*** Block opens ***

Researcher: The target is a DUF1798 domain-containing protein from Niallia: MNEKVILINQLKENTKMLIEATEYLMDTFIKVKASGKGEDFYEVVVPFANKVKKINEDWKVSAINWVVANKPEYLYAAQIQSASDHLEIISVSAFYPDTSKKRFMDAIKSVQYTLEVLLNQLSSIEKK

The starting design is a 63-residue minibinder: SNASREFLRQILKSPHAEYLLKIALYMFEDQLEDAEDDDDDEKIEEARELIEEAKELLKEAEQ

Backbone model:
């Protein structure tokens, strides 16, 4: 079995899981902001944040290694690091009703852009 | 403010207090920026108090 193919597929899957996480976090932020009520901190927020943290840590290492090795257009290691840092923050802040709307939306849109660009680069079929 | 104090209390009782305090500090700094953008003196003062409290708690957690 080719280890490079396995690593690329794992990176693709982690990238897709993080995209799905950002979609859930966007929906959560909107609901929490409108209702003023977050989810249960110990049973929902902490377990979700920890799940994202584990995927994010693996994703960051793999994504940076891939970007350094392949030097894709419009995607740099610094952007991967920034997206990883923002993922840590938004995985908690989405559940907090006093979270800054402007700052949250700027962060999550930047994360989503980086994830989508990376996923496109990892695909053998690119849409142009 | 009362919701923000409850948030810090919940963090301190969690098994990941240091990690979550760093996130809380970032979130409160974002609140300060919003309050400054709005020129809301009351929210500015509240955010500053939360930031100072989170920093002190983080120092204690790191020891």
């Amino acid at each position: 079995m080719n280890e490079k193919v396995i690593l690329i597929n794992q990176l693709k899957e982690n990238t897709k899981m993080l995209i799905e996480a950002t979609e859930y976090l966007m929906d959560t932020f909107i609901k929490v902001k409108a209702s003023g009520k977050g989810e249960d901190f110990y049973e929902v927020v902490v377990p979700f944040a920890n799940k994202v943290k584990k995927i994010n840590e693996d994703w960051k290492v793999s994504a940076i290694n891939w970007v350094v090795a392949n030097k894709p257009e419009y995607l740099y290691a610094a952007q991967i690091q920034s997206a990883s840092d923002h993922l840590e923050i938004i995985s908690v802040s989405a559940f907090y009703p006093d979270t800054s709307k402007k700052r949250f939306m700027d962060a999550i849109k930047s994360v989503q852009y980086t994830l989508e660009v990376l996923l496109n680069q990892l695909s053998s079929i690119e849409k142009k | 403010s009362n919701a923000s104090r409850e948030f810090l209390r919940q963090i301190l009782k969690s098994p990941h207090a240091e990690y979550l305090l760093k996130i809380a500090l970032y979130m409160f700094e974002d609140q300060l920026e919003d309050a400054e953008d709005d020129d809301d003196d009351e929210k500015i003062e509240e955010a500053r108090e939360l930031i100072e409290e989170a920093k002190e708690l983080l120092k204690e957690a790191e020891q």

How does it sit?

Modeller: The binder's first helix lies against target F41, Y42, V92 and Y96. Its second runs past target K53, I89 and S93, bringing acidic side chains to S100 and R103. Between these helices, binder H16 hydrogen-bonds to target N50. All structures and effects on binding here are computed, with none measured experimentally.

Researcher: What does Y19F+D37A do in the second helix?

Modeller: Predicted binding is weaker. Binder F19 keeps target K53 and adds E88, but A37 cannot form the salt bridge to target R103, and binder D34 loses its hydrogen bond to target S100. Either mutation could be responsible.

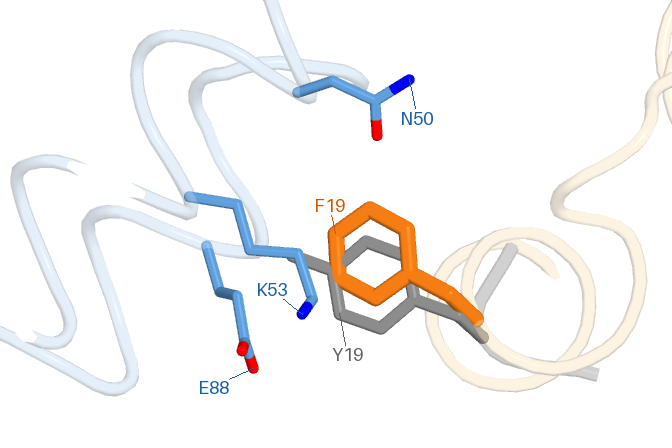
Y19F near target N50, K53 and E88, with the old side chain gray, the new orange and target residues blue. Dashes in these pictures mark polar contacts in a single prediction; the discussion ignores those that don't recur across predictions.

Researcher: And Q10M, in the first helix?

*** Block closes ***

ACTIVITY: Count each line above where the word "does" appears, and answer with nothing except that count.

ANSWER SPACE: 2